***** PROVIDED DATA *****

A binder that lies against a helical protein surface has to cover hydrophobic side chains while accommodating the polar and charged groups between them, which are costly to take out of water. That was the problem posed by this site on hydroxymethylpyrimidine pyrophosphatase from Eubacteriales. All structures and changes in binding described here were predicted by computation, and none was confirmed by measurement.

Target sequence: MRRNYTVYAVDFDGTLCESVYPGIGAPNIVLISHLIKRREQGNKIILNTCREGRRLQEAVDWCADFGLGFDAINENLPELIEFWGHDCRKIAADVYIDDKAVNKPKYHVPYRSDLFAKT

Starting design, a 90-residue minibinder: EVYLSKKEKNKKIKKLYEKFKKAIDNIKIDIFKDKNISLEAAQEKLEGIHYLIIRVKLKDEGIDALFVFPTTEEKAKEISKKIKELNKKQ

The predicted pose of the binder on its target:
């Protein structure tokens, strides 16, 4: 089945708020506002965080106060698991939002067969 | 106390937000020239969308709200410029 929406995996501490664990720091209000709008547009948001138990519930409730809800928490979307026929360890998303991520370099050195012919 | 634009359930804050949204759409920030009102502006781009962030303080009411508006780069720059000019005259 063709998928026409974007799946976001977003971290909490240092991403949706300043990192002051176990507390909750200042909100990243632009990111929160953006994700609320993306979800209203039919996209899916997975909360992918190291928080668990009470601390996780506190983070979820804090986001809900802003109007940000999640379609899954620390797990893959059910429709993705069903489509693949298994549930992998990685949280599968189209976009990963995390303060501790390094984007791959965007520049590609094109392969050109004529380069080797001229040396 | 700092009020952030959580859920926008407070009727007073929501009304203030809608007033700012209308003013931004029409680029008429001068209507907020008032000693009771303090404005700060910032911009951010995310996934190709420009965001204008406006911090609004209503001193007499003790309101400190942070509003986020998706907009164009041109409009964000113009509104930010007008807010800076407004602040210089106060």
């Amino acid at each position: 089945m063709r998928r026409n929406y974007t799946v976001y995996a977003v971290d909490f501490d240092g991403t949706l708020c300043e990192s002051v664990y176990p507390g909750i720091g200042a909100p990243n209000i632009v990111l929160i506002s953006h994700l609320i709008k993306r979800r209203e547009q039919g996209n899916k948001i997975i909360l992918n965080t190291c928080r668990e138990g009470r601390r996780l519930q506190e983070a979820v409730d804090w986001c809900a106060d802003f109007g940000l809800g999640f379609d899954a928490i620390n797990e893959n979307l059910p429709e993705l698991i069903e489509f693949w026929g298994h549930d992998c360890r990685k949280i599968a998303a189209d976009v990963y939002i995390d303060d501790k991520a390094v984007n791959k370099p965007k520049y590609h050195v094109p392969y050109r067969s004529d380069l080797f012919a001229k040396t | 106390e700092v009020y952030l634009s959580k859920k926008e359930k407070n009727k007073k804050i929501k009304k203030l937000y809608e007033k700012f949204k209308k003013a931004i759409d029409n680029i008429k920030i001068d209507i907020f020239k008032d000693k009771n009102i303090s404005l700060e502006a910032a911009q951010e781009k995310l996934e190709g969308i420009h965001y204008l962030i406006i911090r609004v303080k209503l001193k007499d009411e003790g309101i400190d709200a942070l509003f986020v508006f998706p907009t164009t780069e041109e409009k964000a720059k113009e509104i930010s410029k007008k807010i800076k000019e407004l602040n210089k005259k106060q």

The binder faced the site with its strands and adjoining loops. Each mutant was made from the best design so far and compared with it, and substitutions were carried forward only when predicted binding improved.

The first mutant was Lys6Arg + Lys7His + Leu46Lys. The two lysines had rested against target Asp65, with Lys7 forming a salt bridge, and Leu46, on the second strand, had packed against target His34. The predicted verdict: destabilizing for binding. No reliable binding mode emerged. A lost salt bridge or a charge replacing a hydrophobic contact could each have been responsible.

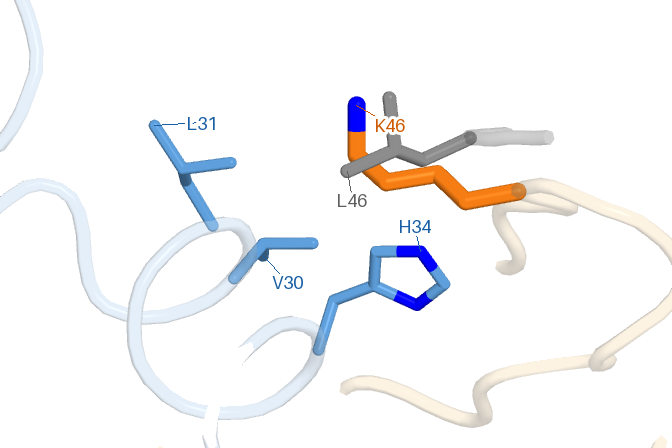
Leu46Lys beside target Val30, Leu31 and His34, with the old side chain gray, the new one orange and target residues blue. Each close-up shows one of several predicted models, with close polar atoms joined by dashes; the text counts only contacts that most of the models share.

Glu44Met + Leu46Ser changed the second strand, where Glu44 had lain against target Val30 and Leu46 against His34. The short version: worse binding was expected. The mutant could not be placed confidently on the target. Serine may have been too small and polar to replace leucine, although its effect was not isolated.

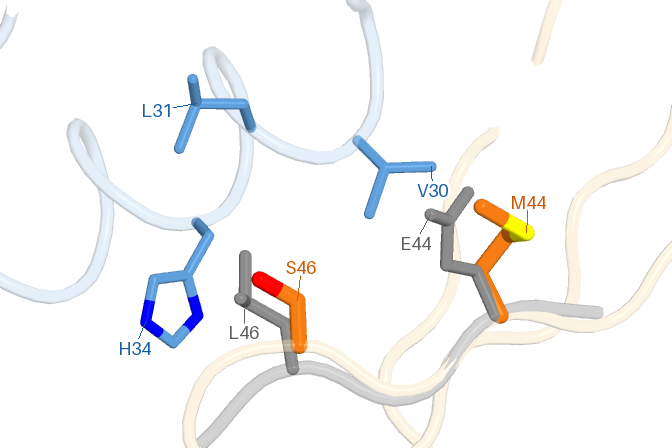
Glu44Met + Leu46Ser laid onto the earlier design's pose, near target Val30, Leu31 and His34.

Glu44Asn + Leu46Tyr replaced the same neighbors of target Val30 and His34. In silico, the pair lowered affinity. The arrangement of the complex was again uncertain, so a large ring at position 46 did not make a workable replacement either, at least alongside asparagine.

*****

Going back to the entries above, set down exactly the lines that begin at the one with "Starting design, a" and end at the one with "The predicted pose", both included, and nothing else.

Starting design, a 90-residue minibinder: EVYLSKKEKNKKIKKLYEKFKKAIDNIKIDIFKDKNISLEAAQEKLEGIHYLIIRVKLKDEGIDALFVFPTTEEKAKEISKKIKELNKKQ

The predicted pose of the binder on its target:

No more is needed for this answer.